▶ [WHAT THIS TASK INVOLVES] Write out the following records exactly, each one in full.

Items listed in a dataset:
"""

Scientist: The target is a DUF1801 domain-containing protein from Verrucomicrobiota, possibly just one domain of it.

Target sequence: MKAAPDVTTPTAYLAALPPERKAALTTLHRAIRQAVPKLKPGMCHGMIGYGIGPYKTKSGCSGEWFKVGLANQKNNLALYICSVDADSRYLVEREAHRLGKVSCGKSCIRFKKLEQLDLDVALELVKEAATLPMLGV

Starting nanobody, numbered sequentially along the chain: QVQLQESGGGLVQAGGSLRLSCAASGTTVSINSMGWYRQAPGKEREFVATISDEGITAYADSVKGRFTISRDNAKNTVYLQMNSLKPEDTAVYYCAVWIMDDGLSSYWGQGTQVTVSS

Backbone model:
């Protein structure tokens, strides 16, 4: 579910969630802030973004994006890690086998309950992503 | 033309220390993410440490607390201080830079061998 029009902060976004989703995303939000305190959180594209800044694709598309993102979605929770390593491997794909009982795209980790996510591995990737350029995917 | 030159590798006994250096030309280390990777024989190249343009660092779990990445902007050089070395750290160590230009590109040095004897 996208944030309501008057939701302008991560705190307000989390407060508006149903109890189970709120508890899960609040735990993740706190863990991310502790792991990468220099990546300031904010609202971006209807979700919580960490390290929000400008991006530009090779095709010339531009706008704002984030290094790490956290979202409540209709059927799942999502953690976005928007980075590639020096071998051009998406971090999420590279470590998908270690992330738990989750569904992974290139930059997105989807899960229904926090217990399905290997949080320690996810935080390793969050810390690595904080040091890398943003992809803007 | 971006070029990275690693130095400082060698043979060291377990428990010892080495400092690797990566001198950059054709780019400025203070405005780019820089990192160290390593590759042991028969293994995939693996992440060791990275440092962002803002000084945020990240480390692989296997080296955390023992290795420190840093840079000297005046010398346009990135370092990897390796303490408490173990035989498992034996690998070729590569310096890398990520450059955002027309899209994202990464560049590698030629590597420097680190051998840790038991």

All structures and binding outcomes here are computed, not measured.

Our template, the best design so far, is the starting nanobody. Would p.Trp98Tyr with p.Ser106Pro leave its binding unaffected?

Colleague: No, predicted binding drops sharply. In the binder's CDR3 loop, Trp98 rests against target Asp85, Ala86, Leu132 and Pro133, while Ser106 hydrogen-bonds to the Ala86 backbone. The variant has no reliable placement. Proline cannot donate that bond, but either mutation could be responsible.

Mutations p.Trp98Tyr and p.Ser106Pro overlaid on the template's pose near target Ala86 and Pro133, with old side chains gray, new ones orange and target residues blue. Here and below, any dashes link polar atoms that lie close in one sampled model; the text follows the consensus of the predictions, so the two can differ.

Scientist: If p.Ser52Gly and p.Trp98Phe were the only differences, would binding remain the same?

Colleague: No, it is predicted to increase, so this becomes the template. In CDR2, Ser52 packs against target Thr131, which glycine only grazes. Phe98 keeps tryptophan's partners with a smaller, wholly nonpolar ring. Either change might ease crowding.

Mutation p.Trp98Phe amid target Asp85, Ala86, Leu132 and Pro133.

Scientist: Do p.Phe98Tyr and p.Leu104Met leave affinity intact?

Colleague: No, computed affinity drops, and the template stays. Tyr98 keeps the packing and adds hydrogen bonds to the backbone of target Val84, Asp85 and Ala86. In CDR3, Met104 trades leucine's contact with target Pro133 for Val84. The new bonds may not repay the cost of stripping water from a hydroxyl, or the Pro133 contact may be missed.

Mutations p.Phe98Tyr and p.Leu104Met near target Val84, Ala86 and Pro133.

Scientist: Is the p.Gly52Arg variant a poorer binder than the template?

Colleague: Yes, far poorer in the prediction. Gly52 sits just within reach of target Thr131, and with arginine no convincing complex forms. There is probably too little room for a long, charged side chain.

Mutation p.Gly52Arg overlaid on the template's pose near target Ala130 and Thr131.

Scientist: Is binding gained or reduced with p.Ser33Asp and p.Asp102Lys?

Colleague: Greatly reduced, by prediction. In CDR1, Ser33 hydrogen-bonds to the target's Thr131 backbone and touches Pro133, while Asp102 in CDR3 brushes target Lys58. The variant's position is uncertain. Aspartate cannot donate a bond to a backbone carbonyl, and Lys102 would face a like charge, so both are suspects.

"""

▶ [EXPECTED ANSWER]
Scientist: The target is a DUF1801 domain-containing protein from Verrucomicrobiota, possibly just one domain of it.

Target sequence: MKAAPDVTTPTAYLAALPPERKAALTTLHRAIRQAVPKLKPGMCHGMIGYGIGPYKTKSGCSGEWFKVGLANQKNNLALYICSVDADSRYLVEREAHRLGKVSCGKSCIRFKKLEQLDLDVALELVKEAATLPMLGV

Starting nanobody, numbered sequentially along the chain: QVQLQESGGGLVQAGGSLRLSCAASGTTVSINSMGWYRQAPGKEREFVATISDEGITAYADSVKGRFTISRDNAKNTVYLQMNSLKPEDTAVYYCAVWIMDDGLSSYWGQGTQVTVSS

Backbone model:
């Protein structure tokens, strides 16, 4: 579910969630802030973004994006890690086998309950992503 | 033309220390993410440490607390201080830079061998 029009902060976004989703995303939000305190959180594209800044694709598309993102979605929770390593491997794909009982795209980790996510591995990737350029995917 | 030159590798006994250096030309280390990777024989190249343009660092779990990445902007050089070395750290160590230009590109040095004897 996208944030309501008057939701302008991560705190307000989390407060508006149903109890189970709120508890899960609040735990993740706190863990991310502790792991990468220099990546300031904010609202971006209807979700919580960490390290929000400008991006530009090779095709010339531009706008704002984030290094790490956290979202409540209709059927799942999502953690976005928007980075590639020096071998051009998406971090999420590279470590998908270690992330738990989750569904992974290139930059997105989807899960229904926090217990399905290997949080320690996810935080390793969050810390690595904080040091890398943003992809803007 | 971006070029990275690693130095400082060698043979060291377990428990010892080495400092690797990566001198950059054709780019400025203070405005780019820089990192160290390593590759042991028969293994995939693996992440060791990275440092962002803002000084945020990240480390692989296997080296955390023992290795420190840093840079000297005046010398346009990135370092990897390796303490408490173990035989498992034996690998070729590569310096890398990520450059955002027309899209994202990464560049590698030629590597420097680190051998840790038991």

All structures and binding outcomes here are computed, not measured.

Our template, the best design so far, is the starting nanobody. Would p.Trp98Tyr with p.Ser106Pro leave its binding unaffected?

Colleague: No, predicted binding drops sharply. In the binder's CDR3 loop, Trp98 rests against target Asp85, Ala86, Leu132 and Pro133, while Ser106 hydrogen-bonds to the Ala86 backbone. The variant has no reliable placement. Proline cannot donate that bond, but either mutation could be responsible.

Mutations p.Trp98Tyr and p.Ser106Pro overlaid on the template's pose near target Ala86 and Pro133, with old side chains gray, new ones orange and target residues blue. Here and below, any dashes link polar atoms that lie close in one sampled model; the text follows the consensus of the predictions, so the two can differ.

Scientist: If p.Ser52Gly and p.Trp98Phe were the only differences, would binding remain the same?

Colleague: No, it is predicted to increase, so this becomes the template. In CDR2, Ser52 packs against target Thr131, which glycine only grazes. Phe98 keeps tryptophan's partners with a smaller, wholly nonpolar ring. Either change might ease crowding.

Mutation p.Trp98Phe amid target Asp85, Ala86, Leu132 and Pro133.

Scientist: Do p.Phe98Tyr and p.Leu104Met leave affinity intact?

Colleague: No, computed affinity drops, and the template stays. Tyr98 keeps the packing and adds hydrogen bonds to the backbone of target Val84, Asp85 and Ala86. In CDR3, Met104 trades leucine's contact with target Pro133 for Val84. The new bonds may not repay the cost of stripping water from a hydroxyl, or the Pro133 contact may be missed.

Mutations p.Phe98Tyr and p.Leu104Met near target Val84, Ala86 and Pro133.

Scientist: Is the p.Gly52Arg variant a poorer binder than the template?

Colleague: Yes, far poorer in the prediction. Gly52 sits just within reach of target Thr131, and with arginine no convincing complex forms. There is probably too little room for a long, charged side chain.

Mutation p.Gly52Arg overlaid on the template's pose near target Ala130 and Thr131.

Scientist: Is binding gained or reduced with p.Ser33Asp and p.Asp102Lys?

Colleague: Greatly reduced, by prediction. In CDR1, Ser33 hydrogen-bonds to the target's Thr131 backbone and touches Pro133, while Asp102 in CDR3 brushes target Lys58. The variant's position is uncertain. Aspartate cannot donate a bond to a backbone carbonyl, and Lys102 would face a like charge, so both are suspects.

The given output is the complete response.